“But It’s Legal Now!”: How to Talk to Kids About Marijuana

What do parents say to their kids about a drug that's now legal?

Barry Lessin, MS, is a licensed psychologist who has been serving the Philadelphia region for over 40 years. In his practice, he helps youth and families avoid the harms of drug use and build stronger relationships. He’s also co-founder, along with Carol Beyer, of Families for Sensible Drug Policy, an organization dedicated to implementing innovative public health initiatives with the goal of empowering families to increase access to effective substance use disorder treatment and reduce the harmful consequences of oppressive drug policies.
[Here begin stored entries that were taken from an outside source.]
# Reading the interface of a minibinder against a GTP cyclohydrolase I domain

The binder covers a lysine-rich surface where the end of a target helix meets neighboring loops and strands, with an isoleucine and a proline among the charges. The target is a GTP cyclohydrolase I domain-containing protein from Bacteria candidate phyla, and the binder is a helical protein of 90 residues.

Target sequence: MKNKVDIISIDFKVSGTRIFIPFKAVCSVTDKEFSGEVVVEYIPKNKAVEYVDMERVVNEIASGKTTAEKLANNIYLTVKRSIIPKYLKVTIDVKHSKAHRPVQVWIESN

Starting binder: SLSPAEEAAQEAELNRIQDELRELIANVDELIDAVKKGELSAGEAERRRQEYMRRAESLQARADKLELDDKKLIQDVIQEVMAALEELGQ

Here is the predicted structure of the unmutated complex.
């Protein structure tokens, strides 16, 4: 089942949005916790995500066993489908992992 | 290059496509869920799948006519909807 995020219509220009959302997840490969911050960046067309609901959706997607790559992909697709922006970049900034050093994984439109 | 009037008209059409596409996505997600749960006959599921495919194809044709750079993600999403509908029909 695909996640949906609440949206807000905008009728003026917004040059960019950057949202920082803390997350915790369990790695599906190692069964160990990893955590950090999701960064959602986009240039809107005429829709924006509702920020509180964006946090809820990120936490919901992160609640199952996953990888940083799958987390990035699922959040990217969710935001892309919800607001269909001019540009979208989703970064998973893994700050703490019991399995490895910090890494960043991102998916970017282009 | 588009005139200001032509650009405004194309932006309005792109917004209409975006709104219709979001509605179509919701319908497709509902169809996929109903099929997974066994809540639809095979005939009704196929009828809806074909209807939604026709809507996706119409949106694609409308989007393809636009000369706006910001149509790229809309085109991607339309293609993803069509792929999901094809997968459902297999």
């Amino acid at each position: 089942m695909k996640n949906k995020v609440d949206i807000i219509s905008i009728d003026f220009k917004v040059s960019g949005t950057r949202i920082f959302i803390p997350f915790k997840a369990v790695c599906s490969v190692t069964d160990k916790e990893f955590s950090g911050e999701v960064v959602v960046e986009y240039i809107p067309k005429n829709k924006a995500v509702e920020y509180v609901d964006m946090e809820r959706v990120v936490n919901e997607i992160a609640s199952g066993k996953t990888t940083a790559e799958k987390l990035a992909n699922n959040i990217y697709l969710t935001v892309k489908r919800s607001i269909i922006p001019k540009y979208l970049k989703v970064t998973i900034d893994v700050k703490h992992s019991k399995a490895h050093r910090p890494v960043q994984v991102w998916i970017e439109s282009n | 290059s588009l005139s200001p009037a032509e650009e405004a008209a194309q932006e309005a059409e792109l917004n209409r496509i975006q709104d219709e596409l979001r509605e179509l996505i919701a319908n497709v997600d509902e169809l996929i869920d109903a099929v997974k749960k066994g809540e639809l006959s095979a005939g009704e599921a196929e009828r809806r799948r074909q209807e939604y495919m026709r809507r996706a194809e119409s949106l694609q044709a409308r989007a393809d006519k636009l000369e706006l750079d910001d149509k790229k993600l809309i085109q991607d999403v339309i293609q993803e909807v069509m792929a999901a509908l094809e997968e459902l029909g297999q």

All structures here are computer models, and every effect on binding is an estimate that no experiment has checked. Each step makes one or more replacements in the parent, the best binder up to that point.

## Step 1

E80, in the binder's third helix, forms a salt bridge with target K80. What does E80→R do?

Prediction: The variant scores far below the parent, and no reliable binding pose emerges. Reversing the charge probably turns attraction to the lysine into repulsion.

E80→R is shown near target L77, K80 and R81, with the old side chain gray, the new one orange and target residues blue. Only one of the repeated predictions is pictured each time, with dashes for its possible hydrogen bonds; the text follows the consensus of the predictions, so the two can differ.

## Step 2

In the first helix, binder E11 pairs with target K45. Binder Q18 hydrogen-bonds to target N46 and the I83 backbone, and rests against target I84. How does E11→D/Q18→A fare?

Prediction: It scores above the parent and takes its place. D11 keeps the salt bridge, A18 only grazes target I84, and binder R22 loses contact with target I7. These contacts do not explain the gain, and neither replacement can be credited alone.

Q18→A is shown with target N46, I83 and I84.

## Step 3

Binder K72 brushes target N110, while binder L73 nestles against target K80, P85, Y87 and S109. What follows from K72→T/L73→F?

I asked him to explain how we should talk to kids about marijuana, now that it’s becoming legal across the country. Here’s what he said:

“Good parenting is good parenting, regardless of what state you live in. Experimenting with risky behaviors and challenging authority is part of the reality of normal teen development.

I don’t condone cannabis use – abstinence or delayed use is the best choice for young people. In cannabis-friendly states, the challenge is greater for parents because of the culture of greater acceptance and availability.

Safety is the main priority. Be proactive by educating yourself and kids about the law and consequences for underage use in your state. The earlier you have conversations about cannabis, the better. In fact, when kids know that they can ask questions, they’re more likely to make good choices and share more openly about other kinds of issues.

Kids need us to ‘be real’ about drug use by listening to what they have to tell us about their lives and feelings. Listen well and remain positive. This doesn’t mean you’re agreeing with use, it means you’re not judgmental – and judgment always shuts down dialogue.”

Brooke Feldman, BSW, is a Certified Youth Recovery Specialist and in long-term recovery from drug problems as a youth. She shared this:

“I see it just like how we talk about tobacco or alcohol use. There are risks for young people to use any substance with a still developing brain. Through education and offering activities and young people enjoy, we can support young people to avoid using any kind of substance that can impair their brain development.”

Education, open dialogue, and parents really listening to their kids rather than preaching or judging are the keys to keeping kids safe in a world that is rapidly changing.